(Source records)
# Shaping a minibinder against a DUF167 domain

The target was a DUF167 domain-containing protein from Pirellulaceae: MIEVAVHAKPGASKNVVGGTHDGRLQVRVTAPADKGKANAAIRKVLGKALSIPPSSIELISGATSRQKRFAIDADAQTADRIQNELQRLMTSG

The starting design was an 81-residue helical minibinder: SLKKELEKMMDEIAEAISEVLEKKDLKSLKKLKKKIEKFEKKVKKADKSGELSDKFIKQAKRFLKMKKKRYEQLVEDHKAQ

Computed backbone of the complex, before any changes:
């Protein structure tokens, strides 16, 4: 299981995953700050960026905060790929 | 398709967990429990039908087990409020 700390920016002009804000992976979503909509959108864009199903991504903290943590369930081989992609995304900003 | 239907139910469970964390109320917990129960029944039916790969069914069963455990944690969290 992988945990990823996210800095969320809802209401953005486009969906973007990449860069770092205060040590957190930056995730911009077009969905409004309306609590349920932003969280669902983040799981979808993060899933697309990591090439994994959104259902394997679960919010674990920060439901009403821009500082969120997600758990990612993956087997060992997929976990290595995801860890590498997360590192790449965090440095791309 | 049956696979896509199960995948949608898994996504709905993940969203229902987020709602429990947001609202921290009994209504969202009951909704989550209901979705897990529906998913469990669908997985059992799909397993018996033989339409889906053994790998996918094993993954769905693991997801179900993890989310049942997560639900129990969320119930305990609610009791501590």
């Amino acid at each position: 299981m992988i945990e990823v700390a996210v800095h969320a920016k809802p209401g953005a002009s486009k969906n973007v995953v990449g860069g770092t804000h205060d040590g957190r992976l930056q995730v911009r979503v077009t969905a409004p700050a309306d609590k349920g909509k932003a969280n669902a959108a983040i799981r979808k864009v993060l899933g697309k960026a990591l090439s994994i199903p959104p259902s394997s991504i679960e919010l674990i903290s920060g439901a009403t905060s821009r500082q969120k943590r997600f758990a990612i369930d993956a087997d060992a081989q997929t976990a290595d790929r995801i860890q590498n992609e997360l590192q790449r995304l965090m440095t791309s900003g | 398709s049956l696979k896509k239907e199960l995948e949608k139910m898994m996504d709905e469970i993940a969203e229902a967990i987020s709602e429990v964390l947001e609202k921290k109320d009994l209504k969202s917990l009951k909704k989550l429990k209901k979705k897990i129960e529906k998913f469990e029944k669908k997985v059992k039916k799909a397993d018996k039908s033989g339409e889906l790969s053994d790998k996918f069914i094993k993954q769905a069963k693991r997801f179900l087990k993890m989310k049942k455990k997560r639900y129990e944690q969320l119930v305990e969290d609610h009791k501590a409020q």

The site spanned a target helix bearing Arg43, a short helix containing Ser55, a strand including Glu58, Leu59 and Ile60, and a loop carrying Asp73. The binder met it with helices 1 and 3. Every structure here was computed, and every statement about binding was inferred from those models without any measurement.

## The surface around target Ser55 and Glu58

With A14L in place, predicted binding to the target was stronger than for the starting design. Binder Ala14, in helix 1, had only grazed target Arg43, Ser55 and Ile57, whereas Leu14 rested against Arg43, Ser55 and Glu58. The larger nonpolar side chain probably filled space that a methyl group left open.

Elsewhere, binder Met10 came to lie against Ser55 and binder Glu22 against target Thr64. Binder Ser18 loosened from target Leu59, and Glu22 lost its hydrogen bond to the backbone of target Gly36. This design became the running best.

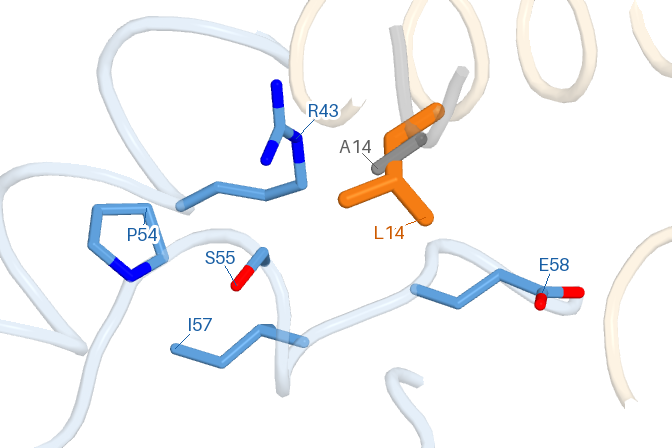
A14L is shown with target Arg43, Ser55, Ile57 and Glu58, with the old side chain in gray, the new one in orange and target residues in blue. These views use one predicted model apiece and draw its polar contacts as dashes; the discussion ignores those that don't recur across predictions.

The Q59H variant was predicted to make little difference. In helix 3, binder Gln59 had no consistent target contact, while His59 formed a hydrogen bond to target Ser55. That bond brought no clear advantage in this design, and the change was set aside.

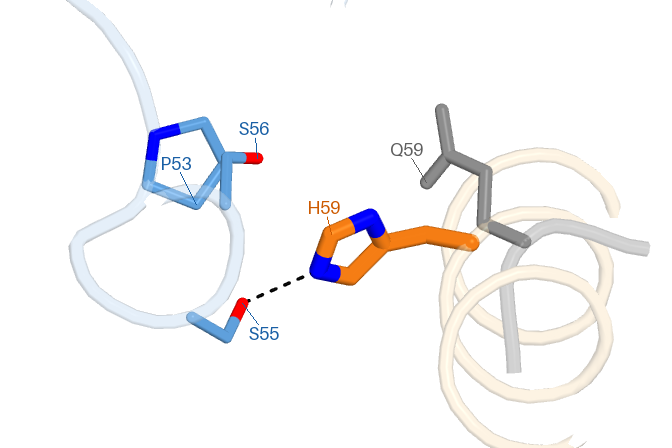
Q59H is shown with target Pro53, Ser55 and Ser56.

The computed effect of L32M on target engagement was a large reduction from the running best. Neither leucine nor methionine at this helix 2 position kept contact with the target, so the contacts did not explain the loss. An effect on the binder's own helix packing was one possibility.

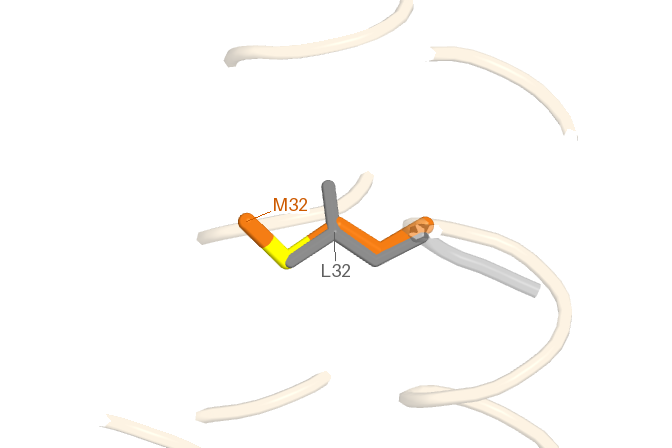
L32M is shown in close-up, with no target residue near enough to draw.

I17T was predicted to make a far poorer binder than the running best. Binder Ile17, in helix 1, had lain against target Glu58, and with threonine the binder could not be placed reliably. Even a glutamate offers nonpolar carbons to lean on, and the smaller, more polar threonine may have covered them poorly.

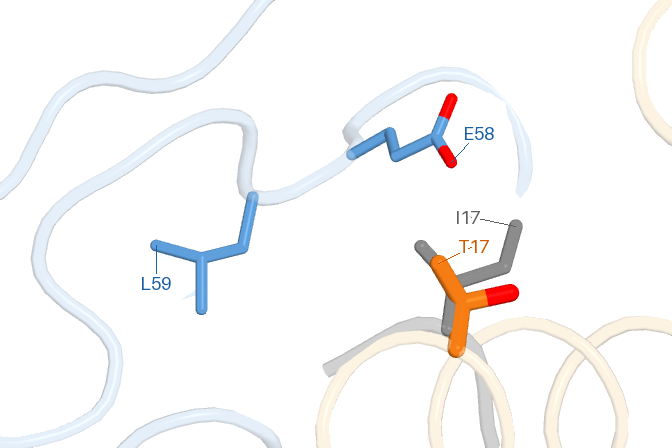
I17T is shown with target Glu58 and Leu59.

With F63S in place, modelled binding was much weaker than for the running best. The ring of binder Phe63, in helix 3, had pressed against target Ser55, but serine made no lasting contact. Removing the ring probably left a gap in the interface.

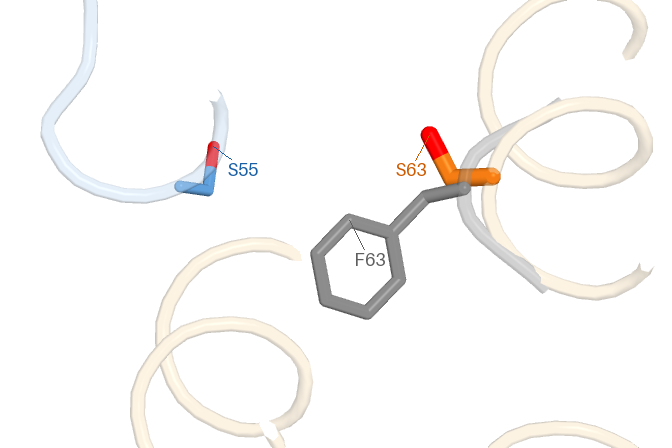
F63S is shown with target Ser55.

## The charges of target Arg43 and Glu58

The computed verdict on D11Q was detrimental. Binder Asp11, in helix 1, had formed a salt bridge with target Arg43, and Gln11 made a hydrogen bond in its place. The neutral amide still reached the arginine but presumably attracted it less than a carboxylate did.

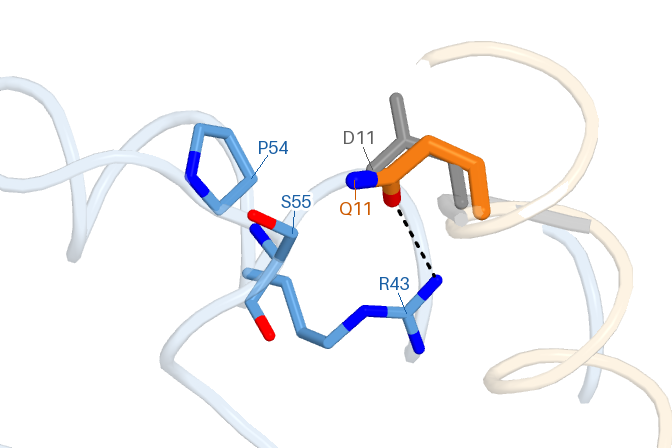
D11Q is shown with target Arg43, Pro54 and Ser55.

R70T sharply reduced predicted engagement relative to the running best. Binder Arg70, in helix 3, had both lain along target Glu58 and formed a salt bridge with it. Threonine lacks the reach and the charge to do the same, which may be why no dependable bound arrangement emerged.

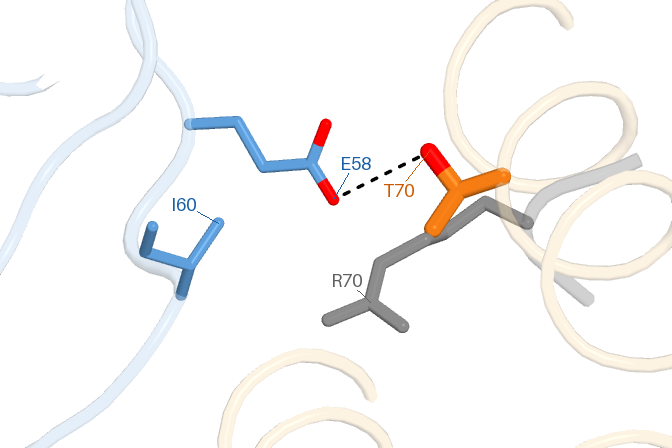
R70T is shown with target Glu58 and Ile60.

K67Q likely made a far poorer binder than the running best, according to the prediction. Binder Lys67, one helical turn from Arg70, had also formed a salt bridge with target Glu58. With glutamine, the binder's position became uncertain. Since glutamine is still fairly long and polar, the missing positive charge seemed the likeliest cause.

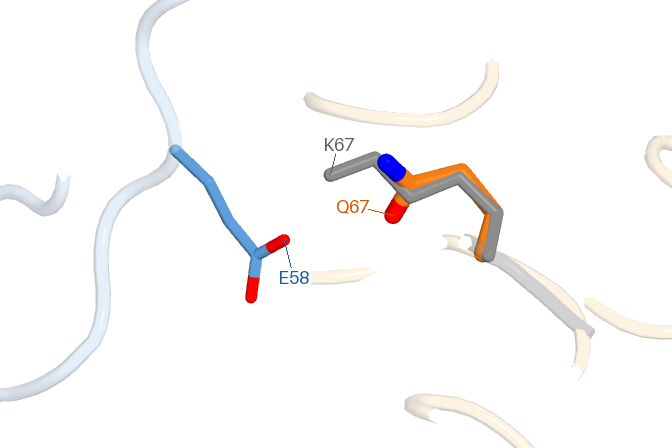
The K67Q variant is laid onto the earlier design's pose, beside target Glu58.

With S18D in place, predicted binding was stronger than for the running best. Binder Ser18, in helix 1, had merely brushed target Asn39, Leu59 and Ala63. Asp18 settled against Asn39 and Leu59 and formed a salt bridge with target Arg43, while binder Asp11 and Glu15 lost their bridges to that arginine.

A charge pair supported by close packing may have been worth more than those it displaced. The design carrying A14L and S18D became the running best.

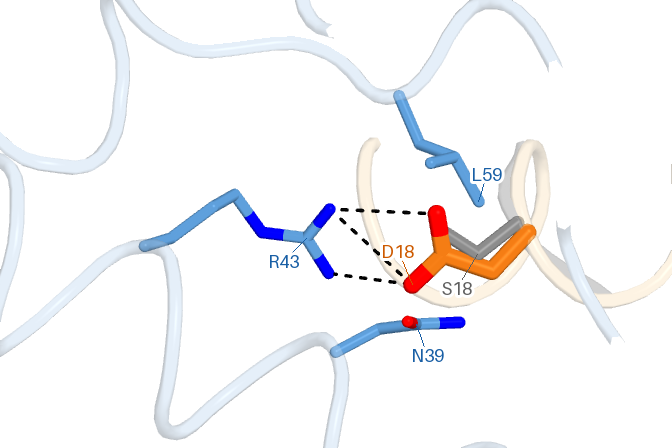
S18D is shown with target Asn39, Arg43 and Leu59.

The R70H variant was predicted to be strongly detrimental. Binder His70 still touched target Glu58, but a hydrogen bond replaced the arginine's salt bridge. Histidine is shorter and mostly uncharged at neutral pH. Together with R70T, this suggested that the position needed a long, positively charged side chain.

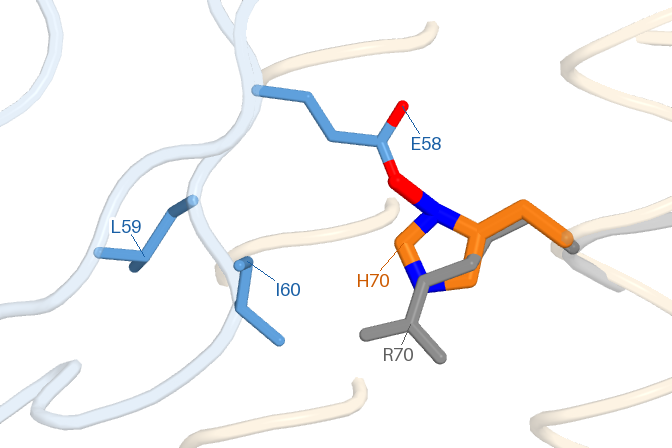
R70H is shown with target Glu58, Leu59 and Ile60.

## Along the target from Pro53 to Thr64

■ Required action
Wherever the word "left" appears in the data, return the whole line.

■ Output for this exercise
With A14L in place, predicted binding to the target was stronger than for the starting design. Binder Ala14, in helix 1, had only grazed target Arg43, Ser55 and Ile57, whereas Leu14 rested against Arg43, Ser55 and Glu58. The larger nonpolar side chain probably filled space that a methyl group left open.
With F63S in place, modelled binding was much weaker than for the running best. The ring of binder Phe63, in helix 3, had pressed against target Ser55, but serine made no lasting contact. Removing the ring probably left a gap in the interface.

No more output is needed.